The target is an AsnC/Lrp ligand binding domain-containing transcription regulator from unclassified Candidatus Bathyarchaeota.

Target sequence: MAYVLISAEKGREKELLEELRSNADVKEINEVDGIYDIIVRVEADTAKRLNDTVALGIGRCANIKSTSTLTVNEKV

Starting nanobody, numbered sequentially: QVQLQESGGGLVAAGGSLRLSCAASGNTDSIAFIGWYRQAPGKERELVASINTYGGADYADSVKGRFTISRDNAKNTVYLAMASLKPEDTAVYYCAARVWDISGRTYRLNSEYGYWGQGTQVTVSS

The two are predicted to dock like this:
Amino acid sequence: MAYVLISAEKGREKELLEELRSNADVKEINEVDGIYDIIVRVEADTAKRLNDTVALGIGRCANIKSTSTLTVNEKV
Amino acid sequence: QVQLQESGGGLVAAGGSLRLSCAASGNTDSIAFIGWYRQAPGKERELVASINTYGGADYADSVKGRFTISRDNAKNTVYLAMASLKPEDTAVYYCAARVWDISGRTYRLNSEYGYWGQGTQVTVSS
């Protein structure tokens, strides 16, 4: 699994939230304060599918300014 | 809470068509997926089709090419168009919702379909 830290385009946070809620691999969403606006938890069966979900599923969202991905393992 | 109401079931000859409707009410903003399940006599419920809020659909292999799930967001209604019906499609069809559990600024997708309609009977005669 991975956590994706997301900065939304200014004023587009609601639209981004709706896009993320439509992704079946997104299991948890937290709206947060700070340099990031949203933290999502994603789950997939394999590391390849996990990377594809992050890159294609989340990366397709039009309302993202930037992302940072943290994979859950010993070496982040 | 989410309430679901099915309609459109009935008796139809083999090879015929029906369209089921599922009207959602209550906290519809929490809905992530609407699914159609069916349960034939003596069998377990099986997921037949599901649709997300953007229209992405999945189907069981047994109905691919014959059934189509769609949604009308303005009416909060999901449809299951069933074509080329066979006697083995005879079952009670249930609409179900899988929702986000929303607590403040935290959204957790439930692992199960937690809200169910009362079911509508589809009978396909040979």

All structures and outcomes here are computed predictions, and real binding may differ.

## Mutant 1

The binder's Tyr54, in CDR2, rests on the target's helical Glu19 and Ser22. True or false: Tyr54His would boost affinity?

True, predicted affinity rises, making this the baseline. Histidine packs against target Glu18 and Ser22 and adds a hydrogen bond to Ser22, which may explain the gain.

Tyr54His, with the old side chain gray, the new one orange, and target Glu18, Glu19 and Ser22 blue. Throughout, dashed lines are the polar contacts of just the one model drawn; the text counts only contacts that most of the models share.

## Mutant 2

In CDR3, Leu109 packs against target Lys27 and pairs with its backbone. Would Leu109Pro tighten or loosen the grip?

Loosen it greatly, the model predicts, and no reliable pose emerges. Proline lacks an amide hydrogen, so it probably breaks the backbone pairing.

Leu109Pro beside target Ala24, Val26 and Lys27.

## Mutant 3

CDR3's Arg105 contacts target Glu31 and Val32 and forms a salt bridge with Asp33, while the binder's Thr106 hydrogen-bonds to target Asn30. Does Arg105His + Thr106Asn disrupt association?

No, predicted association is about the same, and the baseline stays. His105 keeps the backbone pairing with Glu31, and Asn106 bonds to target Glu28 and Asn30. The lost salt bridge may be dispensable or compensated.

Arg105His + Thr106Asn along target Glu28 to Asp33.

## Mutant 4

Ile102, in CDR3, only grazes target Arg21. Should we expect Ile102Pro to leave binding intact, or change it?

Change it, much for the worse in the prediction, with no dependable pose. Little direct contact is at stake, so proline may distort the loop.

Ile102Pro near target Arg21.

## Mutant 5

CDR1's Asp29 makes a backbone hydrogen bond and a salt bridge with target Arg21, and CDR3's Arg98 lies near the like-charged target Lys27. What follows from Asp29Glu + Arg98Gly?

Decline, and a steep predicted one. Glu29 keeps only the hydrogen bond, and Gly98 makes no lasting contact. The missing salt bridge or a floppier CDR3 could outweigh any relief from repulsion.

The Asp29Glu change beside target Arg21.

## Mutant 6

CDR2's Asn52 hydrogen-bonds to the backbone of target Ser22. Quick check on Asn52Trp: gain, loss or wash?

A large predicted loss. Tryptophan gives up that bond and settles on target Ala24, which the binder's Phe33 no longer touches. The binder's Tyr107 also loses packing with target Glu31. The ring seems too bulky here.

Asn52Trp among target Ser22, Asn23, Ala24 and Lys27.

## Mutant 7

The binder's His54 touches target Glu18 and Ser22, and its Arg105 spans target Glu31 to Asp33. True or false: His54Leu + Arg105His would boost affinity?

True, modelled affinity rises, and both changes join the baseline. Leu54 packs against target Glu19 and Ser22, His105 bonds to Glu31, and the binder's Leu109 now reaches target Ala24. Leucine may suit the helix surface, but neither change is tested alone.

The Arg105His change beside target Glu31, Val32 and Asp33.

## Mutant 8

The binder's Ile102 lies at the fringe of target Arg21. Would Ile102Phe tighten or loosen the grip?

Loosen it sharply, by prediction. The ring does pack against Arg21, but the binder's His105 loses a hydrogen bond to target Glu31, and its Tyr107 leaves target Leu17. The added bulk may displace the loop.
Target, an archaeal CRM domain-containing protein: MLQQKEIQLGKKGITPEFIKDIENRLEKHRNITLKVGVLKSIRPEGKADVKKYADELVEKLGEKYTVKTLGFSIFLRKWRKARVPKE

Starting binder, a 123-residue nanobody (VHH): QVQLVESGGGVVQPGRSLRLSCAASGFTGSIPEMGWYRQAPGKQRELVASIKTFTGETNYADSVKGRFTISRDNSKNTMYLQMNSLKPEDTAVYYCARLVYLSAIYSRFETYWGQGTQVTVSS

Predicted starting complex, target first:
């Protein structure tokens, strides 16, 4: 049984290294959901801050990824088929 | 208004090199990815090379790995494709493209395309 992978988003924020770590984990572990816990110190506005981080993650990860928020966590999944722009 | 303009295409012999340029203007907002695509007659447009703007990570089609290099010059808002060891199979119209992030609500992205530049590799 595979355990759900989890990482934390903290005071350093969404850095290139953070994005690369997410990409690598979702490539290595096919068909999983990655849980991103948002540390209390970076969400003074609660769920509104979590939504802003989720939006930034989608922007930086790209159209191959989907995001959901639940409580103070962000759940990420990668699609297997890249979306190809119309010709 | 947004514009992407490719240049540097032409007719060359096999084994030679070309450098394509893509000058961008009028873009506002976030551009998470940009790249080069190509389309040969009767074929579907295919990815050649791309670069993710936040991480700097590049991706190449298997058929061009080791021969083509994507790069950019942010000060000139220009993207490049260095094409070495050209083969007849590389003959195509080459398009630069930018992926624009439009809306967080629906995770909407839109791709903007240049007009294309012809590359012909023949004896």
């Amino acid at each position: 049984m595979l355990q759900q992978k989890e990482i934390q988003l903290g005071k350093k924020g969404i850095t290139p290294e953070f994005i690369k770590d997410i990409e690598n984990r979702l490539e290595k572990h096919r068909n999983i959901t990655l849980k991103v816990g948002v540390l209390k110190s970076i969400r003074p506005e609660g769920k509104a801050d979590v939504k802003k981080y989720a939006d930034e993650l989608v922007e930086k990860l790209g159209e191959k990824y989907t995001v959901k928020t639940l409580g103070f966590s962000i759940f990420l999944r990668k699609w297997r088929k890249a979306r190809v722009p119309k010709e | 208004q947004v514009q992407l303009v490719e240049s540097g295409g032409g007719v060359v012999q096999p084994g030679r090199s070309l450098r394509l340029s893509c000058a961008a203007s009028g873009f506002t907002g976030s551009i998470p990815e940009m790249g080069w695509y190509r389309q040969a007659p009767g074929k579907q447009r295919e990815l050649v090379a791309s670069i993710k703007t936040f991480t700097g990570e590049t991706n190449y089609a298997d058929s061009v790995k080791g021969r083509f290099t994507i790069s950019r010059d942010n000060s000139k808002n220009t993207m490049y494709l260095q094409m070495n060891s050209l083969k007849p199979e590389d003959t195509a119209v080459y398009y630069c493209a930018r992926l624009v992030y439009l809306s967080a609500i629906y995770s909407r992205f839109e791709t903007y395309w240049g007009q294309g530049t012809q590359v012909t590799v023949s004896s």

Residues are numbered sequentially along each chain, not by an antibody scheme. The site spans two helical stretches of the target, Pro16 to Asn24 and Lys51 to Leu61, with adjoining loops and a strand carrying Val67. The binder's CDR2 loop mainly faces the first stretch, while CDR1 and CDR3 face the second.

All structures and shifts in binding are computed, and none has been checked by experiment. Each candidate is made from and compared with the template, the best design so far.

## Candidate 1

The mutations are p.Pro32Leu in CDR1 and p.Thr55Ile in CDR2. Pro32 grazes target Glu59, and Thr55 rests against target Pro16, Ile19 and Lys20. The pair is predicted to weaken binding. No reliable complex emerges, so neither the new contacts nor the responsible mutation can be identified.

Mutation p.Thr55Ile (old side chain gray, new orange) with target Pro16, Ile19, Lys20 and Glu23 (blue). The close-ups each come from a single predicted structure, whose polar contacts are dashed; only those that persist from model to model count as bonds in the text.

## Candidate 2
◆ ◆ ◆ ◆ ◆ ◆ ◆
Task details
Copy out the range of lines above starting at the line with "## Mutant 6" and ending at the line with "Predicted starting complex, target", exactly and including both.

Reply
## Mutant 6

CDR2's Asn52 hydrogen-bonds to the backbone of target Ser22. Quick check on Asn52Trp: gain, loss or wash?

A large predicted loss. Tryptophan gives up that bond and settles on target Ala24, which the binder's Phe33 no longer touches. The binder's Tyr107 also loses packing with target Glu31. The ring seems too bulky here.

Asn52Trp among target Ser22, Asn23, Ala24 and Lys27.

## Mutant 7

The binder's His54 touches target Glu18 and Ser22, and its Arg105 spans target Glu31 to Asp33. True or false: His54Leu + Arg105His would boost affinity?

True, modelled affinity rises, and both changes join the baseline. Leu54 packs against target Glu19 and Ser22, His105 bonds to Glu31, and the binder's Leu109 now reaches target Ala24. Leucine may suit the helix surface, but neither change is tested alone.

The Arg105His change beside target Glu31, Val32 and Asp33.

## Mutant 8

The binder's Ile102 lies at the fringe of target Arg21. Would Ile102Phe tighten or loosen the grip?

Loosen it sharply, by prediction. The ring does pack against Arg21, but the binder's His105 loses a hydrogen bond to target Glu31, and its Tyr107 leaves target Leu17. The added bulk may displace the loop.
Target, an archaeal CRM domain-containing protein: MLQQKEIQLGKKGITPEFIKDIENRLEKHRNITLKVGVLKSIRPEGKADVKKYADELVEKLGEKYTVKTLGFSIFLRKWRKARVPKE

Starting binder, a 123-residue nanobody (VHH): QVQLVESGGGVVQPGRSLRLSCAASGFTGSIPEMGWYRQAPGKQRELVASIKTFTGETNYADSVKGRFTISRDNSKNTMYLQMNSLKPEDTAVYYCARLVYLSAIYSRFETYWGQGTQVTVSS

Predicted starting complex, target first:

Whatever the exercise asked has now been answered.